Materials and Methods

This meta-analysis was conducted in accordance with the Preferred Reporting Items for Systematic Reviews and Meta-analyses (PRISMA) guidelines [11]. A pre-specified protocol that included the data sources, search strategy, inclusion/exclusion criteria for the articles, and analysis methods was developed before the beginning of this study.

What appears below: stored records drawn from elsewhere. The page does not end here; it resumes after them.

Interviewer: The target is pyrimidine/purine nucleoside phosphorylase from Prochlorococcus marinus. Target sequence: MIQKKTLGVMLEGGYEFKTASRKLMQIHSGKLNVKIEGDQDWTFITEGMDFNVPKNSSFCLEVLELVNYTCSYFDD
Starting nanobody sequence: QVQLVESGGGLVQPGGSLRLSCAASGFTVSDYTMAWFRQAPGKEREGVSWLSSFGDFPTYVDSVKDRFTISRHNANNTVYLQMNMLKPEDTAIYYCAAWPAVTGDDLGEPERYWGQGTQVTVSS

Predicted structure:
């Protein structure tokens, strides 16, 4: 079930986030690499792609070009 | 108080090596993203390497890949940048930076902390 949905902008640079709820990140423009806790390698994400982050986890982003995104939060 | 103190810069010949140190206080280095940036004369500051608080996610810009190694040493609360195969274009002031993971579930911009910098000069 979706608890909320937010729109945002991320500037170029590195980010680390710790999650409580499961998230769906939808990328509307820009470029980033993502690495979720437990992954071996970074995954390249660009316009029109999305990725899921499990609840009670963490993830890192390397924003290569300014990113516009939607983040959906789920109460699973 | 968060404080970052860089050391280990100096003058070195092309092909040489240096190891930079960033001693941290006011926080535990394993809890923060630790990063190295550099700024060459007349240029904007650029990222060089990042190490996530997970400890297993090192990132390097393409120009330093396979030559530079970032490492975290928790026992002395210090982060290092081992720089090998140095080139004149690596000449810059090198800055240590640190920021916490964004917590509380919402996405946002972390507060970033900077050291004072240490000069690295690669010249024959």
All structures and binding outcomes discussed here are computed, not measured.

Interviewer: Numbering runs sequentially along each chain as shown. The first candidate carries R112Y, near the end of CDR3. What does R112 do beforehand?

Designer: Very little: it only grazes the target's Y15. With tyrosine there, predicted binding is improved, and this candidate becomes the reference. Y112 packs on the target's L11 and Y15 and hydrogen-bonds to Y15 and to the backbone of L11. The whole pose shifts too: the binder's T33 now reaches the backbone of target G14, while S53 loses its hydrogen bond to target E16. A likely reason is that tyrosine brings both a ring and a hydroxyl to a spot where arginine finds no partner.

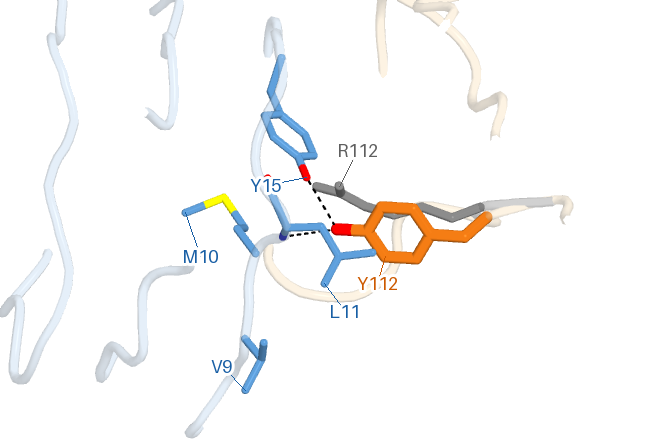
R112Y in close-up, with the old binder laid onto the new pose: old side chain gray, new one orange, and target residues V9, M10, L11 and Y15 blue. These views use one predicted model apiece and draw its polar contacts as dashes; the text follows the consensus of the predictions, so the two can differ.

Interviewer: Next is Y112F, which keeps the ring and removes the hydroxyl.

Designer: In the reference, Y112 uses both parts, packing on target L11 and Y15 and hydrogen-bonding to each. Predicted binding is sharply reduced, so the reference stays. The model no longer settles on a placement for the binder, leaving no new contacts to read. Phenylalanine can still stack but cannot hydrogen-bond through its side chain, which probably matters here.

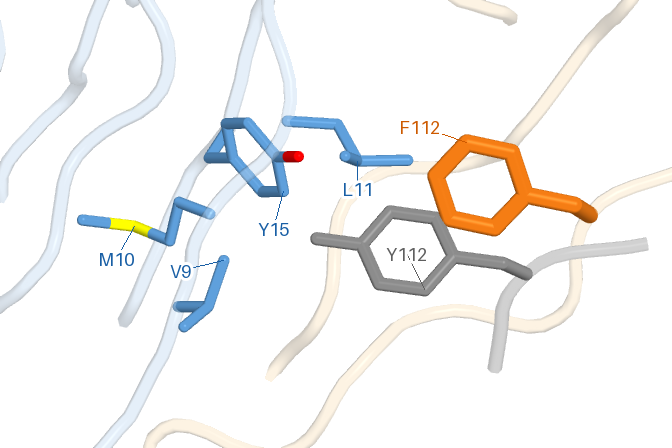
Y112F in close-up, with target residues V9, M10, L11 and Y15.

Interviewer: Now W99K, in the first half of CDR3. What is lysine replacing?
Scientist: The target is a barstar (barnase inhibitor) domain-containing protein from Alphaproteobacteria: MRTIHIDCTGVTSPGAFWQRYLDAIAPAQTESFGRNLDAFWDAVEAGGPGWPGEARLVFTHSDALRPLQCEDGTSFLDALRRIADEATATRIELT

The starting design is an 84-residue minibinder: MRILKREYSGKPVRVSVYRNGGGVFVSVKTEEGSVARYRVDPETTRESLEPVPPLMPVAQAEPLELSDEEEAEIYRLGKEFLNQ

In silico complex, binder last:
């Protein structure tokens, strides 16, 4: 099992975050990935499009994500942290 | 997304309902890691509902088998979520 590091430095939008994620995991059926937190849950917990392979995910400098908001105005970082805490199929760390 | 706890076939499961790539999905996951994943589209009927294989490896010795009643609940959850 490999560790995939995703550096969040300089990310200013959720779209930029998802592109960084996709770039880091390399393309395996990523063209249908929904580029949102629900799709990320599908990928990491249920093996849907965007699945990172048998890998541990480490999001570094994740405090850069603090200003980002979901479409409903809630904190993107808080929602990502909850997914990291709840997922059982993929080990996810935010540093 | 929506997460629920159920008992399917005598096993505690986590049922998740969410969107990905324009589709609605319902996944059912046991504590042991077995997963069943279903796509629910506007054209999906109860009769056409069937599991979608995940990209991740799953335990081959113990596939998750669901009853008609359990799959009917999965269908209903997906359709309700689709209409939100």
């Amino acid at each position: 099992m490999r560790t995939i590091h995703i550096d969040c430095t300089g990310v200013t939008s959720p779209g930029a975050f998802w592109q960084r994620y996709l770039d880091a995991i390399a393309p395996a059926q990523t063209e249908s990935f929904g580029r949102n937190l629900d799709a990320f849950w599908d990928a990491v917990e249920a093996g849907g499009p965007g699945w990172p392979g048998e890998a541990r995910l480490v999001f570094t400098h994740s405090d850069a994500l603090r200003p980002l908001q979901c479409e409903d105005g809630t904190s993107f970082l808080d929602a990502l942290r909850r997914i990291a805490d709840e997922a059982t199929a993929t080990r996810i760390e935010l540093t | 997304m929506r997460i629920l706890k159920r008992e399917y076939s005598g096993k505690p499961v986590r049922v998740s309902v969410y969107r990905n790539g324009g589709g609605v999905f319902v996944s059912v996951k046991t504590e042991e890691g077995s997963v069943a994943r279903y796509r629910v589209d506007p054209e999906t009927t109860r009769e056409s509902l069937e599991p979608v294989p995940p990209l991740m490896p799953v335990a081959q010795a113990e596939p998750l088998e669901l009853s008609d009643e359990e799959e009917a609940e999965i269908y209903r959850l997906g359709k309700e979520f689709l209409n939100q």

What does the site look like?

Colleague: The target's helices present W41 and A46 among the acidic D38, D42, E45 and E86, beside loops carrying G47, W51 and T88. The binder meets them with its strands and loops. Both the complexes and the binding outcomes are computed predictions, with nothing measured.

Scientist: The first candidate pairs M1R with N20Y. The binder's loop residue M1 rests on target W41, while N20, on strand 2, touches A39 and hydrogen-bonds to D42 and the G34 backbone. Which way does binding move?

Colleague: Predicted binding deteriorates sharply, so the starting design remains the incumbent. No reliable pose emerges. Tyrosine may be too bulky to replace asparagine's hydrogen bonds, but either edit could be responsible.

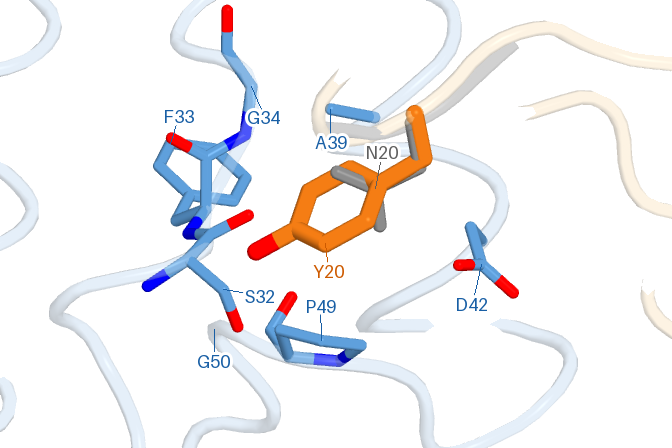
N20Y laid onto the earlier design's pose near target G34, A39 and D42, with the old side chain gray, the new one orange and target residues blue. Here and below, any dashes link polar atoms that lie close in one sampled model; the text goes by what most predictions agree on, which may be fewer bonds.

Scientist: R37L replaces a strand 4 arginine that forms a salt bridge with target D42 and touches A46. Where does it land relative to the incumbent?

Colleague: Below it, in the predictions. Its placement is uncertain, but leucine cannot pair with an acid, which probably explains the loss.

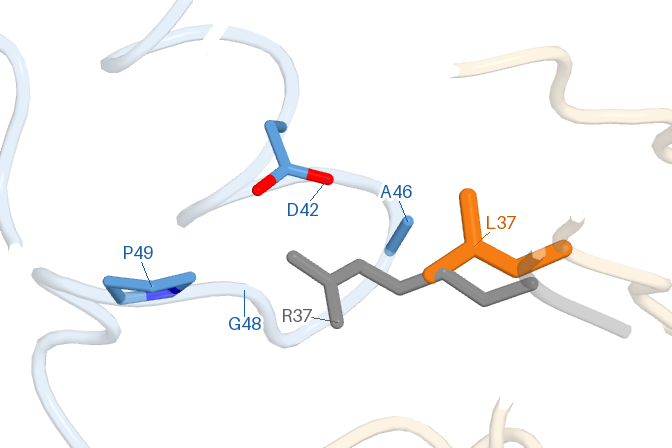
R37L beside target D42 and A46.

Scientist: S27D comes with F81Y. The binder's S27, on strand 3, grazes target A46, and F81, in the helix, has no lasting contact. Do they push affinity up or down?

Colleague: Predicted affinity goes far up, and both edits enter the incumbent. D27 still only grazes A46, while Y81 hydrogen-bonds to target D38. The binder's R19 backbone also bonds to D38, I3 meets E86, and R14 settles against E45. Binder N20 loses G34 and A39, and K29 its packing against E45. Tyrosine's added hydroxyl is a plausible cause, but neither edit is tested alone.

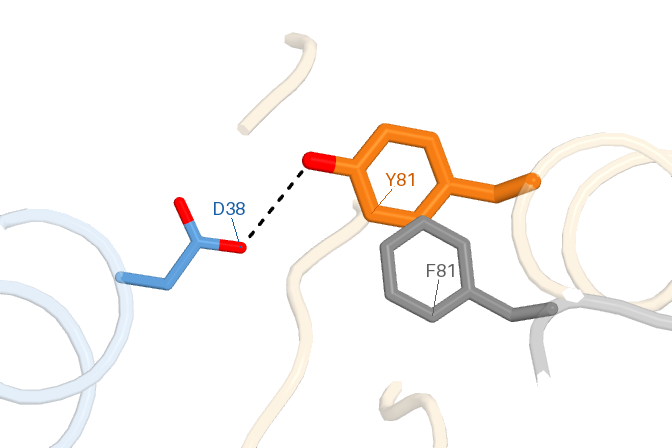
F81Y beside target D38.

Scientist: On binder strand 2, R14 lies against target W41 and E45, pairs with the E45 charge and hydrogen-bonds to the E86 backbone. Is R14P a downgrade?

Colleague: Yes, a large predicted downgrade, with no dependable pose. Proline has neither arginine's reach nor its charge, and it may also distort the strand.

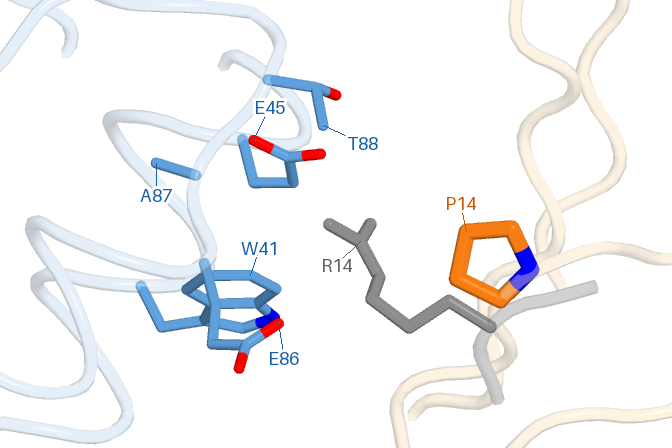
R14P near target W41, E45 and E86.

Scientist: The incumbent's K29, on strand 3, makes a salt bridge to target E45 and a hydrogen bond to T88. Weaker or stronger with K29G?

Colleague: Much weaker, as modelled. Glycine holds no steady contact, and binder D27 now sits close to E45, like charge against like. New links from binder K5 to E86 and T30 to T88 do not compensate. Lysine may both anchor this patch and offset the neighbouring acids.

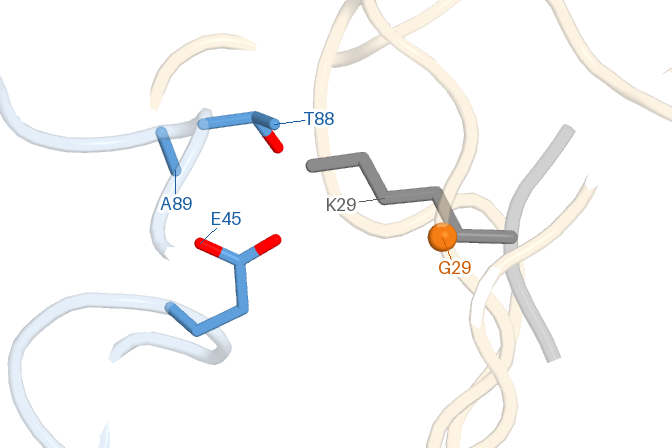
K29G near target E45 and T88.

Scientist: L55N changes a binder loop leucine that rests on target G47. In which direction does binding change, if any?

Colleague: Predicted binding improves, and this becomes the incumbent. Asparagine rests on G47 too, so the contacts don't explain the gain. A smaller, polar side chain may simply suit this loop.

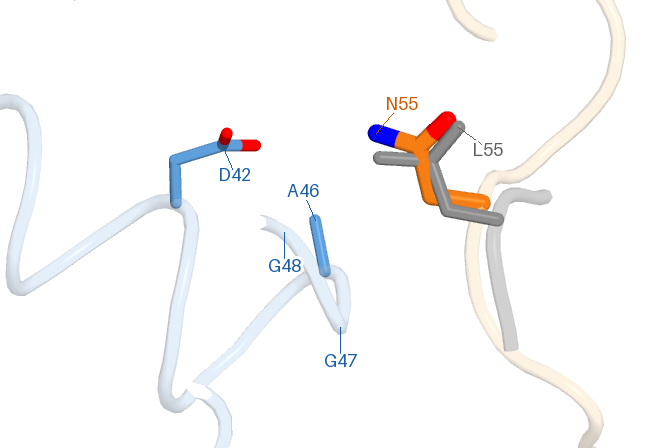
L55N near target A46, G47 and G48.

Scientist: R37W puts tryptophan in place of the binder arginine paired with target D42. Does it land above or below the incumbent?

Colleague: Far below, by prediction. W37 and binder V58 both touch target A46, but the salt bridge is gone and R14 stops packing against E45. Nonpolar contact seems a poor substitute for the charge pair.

Selection criteria and search strategy

We followed the Meta-analysis Of Observational Studies in Epidemiology (MOOSE) [12]. A systematic search was conducted by the authors (Z.S. and H.C.M). The identification of relevant studies was conducted in a search of the Cochrane Databases, PubMed, Medline, and EMBASE up to June 2013, using the following terms without any restriction on language. The search terms were “cervical cancer”, “cervical tumor”, “cervical neoplasm”, “cervical adenocarcinoma”, “uterine cervix cancer”, “CC”, “glutathione-S-transferase”, “GST”, “GSTM”, “polymorphism”, “polymorphisms”, and “variant”. The PubMed search strategy is shown in (Figure 1). The references of all eligible articles were checked for other relevant articles.
Figure 1

PUBMED search strategy.

Inclusion/exclusion criteria

The inclusion criteria were as follows: case-control studies that investigated the association between GSTM1 polymorphisms and the risk of CC and studies that presented original data and the numbers of null GSTM1 genotypes among the cases and controls. Exclusion criteria included the following: duplicate publications; case reports; insufficient data to construct a 2×2 table of the test result; precancerous lesions included among the cases; lack of a control group; and abstracts, reviews, talks, and review class documentations.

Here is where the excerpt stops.